Two weeks from now, I will fly from Toronto to London, then to Edinburgh. By doing so, I will be responsible for the emission of approximately one tonne of CO2. That won’t do any measurable harm on its own, but when combined with the emissions of several billion other people, it will make the world my daughter inherits poorer and more dangerous in countless ways. I know that, but I’m still going to get on the plane.
Here’s another analogy. Synthetic opioids have destroyed the lives of hundreds of thousands of people, and while low-level dealers are routinely incarcerated, none of the Sackler family has ever faced serious consequences. On the other hand, the only thing that made the last few months of my brother’s life bearable was a steady drip of those same drugs. I would fight hard against them being banned, but I would also fight hard against them being completely deregulated.
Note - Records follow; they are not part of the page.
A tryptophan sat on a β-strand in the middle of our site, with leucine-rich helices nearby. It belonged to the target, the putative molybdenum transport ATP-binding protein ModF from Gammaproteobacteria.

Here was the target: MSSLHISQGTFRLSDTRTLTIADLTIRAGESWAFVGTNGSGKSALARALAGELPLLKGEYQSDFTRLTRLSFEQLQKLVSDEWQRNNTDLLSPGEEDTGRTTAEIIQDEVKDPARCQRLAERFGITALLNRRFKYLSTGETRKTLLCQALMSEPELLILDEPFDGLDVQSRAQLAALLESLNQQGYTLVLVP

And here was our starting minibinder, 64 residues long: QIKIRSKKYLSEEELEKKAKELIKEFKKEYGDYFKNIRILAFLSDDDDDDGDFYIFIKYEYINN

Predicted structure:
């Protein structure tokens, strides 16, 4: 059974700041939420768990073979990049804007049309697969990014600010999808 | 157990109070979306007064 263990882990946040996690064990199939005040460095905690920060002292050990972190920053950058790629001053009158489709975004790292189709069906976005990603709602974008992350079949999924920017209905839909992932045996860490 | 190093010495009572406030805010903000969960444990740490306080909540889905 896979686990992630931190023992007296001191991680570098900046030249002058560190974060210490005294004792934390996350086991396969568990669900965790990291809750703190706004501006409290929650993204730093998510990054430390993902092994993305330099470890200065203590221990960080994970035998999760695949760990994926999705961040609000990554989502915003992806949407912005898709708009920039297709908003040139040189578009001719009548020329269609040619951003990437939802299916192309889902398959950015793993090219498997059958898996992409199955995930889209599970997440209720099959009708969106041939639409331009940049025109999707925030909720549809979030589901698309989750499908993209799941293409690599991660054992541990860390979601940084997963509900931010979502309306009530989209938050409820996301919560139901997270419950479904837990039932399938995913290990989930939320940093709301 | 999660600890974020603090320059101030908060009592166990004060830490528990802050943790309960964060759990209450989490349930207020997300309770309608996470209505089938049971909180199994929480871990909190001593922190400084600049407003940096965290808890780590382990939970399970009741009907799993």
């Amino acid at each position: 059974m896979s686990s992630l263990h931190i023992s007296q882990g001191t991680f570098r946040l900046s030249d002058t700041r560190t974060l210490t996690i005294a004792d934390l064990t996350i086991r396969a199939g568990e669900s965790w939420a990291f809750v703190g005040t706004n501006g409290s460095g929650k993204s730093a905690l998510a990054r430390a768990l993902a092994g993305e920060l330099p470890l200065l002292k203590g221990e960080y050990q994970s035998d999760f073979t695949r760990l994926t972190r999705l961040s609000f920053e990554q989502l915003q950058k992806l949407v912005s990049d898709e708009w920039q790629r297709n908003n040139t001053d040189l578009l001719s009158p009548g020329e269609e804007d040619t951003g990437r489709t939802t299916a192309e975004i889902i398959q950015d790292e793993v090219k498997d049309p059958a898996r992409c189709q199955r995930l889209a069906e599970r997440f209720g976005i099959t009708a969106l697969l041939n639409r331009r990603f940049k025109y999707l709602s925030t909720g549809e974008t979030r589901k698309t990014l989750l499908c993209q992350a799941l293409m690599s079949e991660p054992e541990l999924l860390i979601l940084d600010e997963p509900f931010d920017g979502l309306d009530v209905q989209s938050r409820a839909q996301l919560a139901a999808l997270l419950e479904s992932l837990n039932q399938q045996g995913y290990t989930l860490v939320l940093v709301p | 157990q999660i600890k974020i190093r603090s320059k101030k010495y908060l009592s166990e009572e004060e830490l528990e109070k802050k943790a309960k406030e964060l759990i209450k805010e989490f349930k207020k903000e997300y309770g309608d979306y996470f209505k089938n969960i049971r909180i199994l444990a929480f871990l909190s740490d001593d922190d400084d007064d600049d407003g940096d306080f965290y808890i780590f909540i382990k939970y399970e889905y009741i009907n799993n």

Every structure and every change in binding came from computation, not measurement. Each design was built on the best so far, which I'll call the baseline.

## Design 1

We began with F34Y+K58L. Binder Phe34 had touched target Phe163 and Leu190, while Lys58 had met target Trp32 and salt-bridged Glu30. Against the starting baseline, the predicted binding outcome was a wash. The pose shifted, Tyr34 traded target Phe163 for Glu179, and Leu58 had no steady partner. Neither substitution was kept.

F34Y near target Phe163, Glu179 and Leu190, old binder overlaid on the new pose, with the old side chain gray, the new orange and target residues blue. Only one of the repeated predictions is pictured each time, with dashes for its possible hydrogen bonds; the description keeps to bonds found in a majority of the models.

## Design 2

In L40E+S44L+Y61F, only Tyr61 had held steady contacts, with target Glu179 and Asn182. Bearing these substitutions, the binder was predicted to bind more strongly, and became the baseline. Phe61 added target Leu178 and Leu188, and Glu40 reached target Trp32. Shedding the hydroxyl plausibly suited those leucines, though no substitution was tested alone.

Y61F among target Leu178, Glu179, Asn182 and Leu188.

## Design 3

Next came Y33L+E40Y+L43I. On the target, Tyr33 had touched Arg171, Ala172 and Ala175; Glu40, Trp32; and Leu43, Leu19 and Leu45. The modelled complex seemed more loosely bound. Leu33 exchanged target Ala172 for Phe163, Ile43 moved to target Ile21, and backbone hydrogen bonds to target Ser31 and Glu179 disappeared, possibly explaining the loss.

Here’s a third thought. My brother died of mesothelioma, a cancer that is caused by exposure to asbestos. We grew up in a logging town on Vancouver Island; he did cleanup work at the local sawmill as a teenager, but it took decades for the cancer to manifest. I expect it will similarly take years or decades for us to discover the effect chat bots tuned to maximize engagement have had on what young men believe about what women enjoy.
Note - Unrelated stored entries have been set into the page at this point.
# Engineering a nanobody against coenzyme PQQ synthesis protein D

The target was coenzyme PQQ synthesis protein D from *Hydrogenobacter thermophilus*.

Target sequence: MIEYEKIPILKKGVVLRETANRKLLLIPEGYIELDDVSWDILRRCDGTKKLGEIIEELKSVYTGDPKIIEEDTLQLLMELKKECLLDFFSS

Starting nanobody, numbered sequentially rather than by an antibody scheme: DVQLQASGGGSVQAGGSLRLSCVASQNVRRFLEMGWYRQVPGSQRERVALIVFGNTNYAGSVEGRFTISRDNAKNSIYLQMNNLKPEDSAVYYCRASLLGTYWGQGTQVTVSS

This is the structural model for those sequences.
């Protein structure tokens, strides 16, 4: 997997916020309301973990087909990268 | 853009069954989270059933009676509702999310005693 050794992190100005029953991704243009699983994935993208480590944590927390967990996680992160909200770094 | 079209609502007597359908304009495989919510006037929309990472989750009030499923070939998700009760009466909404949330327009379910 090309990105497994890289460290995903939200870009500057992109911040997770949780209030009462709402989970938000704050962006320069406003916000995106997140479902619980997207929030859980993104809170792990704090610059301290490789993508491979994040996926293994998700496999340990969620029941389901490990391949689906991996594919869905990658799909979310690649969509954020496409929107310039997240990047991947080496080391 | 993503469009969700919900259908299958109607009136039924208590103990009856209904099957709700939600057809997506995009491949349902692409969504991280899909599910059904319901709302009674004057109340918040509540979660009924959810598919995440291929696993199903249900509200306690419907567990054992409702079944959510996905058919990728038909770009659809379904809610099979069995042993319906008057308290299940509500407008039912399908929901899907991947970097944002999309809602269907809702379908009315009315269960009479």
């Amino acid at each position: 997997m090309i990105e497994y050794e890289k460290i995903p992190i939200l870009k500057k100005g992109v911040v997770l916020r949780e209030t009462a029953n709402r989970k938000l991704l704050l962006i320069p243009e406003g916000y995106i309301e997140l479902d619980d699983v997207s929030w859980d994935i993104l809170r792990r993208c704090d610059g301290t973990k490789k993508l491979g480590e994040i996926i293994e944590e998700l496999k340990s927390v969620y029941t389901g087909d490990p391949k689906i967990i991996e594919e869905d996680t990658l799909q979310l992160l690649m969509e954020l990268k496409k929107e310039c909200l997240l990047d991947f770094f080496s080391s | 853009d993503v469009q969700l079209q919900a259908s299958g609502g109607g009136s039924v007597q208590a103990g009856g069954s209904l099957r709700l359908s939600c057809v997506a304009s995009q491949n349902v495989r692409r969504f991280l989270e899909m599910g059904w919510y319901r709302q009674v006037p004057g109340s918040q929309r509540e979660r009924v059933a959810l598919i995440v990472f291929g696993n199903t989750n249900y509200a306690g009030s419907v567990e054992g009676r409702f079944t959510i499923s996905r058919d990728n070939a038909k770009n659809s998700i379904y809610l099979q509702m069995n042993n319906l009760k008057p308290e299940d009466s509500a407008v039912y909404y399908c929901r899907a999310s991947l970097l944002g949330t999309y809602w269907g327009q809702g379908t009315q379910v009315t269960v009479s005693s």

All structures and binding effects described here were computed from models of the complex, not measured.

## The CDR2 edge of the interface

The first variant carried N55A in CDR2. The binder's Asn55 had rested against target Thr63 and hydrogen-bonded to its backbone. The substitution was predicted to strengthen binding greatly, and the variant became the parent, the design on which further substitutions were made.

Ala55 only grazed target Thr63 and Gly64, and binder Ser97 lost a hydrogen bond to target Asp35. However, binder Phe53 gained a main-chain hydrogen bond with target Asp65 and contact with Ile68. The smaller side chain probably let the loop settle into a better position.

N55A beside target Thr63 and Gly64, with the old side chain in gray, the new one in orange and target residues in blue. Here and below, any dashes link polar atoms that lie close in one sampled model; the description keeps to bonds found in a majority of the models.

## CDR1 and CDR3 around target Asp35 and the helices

What ties all of this together for me is:
-
AI is useful.
-
It is already causing harm.
-
Saying “just don’t use it” isn’t going to have any more effect than saying “just don’t fly” (or preaching abstinence to teenagers).
-
The people driving the AI goldrush have proven that they don’t care about anything except adulation and profit.
We now recognize the ill effects of the cognitive pollution caused by social media. I believe current attempts to address them via age verification are naïve; I think it would be more effective to regulate or ban the use of algorithmic ranking based on personal data, but the truth is that I don’t know. I don’t know enough about how safety standards became normal for the chemical, pharmaceutical, food, and transportation industries to feel that my opinions about regulating AI are worth listening to. What I do know is that people have devoted their careers to studying these things, and would probably be willing to explain them to us if we asked.
Looking back, I’m very glad that I took the time to learn a bit about evidence-based pedagogy before telling other people how they should teach. I therefore think that before we make recommendations about what anyone ought to do about AI, we ought to find out what has and hasn’t worked elsewhere. I’ve been thinking about this for a long time, but I still don’t know how to make it happen.